*Work instructions*
Show all lines from the listing below that contain "binding".

::::::::::

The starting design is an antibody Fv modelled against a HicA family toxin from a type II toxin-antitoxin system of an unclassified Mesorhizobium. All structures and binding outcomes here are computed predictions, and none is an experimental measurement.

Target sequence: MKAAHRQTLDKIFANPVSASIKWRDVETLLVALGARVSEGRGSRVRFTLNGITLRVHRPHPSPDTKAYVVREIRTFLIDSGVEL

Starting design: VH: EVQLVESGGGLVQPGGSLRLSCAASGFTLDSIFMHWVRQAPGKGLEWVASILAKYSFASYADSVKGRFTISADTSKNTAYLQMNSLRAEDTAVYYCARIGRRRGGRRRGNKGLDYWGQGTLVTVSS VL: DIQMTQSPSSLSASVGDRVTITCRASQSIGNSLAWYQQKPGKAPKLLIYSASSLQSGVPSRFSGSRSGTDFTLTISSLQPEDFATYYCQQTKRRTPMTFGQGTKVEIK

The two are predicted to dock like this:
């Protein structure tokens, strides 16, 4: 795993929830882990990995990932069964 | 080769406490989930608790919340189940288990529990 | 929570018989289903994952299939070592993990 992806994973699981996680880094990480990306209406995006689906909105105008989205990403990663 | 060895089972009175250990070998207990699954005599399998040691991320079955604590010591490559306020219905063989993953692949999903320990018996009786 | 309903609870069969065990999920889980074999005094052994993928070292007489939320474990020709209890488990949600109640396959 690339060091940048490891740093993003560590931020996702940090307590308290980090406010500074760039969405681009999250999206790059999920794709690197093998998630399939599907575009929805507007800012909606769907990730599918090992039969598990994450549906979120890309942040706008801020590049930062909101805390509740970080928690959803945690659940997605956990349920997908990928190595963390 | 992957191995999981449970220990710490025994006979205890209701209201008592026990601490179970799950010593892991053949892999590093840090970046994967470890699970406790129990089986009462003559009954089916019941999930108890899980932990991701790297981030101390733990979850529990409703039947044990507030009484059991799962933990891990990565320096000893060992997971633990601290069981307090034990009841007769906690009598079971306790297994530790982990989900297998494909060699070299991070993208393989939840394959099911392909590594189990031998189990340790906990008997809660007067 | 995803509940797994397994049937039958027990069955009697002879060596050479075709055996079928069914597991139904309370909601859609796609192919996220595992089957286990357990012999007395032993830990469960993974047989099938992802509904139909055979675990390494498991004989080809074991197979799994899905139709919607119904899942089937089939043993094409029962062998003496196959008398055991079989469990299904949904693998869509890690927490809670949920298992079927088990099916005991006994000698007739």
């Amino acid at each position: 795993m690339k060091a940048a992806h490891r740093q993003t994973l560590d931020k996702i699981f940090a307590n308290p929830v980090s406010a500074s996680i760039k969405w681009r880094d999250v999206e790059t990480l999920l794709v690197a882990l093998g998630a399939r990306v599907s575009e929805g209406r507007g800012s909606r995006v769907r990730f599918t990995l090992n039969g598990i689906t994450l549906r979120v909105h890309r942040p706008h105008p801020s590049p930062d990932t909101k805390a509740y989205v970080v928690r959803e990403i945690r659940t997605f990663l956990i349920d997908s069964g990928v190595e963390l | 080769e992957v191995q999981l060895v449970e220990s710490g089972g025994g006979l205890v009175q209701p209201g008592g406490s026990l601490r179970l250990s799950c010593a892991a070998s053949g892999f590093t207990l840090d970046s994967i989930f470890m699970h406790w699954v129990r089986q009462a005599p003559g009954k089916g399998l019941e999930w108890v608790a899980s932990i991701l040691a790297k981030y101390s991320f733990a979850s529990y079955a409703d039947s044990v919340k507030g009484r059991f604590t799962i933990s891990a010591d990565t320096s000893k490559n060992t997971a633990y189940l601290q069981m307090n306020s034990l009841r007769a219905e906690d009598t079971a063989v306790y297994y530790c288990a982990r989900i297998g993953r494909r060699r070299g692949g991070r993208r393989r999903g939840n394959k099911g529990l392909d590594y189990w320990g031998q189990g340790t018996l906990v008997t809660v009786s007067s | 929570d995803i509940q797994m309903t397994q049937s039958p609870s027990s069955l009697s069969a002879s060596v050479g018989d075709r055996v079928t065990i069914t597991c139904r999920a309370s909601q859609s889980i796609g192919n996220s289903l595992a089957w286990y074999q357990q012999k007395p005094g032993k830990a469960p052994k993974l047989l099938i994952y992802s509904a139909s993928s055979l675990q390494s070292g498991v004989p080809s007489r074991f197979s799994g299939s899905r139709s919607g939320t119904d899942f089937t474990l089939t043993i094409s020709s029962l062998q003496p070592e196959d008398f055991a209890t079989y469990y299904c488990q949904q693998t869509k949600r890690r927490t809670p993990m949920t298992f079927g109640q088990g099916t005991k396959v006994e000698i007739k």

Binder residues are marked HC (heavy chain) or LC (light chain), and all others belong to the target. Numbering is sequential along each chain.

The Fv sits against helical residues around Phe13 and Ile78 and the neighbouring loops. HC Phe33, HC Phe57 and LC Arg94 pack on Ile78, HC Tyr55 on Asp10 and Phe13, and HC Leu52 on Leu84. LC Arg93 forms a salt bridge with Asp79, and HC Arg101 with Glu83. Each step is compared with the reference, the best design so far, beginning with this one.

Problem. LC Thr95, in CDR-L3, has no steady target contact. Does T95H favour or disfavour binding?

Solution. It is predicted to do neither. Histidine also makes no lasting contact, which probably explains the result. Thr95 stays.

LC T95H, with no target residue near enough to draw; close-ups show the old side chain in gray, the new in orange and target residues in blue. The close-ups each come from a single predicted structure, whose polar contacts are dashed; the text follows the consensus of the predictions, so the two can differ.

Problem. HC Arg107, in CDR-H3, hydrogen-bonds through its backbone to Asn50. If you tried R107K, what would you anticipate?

::::::::::

*Reply*
The starting design is an antibody Fv modelled against a HicA family toxin from a type II toxin-antitoxin system of an unclassified Mesorhizobium. All structures and binding outcomes here are computed predictions, and none is an experimental measurement.
Problem. LC Thr95, in CDR-L3, has no steady target contact. Does T95H favour or disfavour binding?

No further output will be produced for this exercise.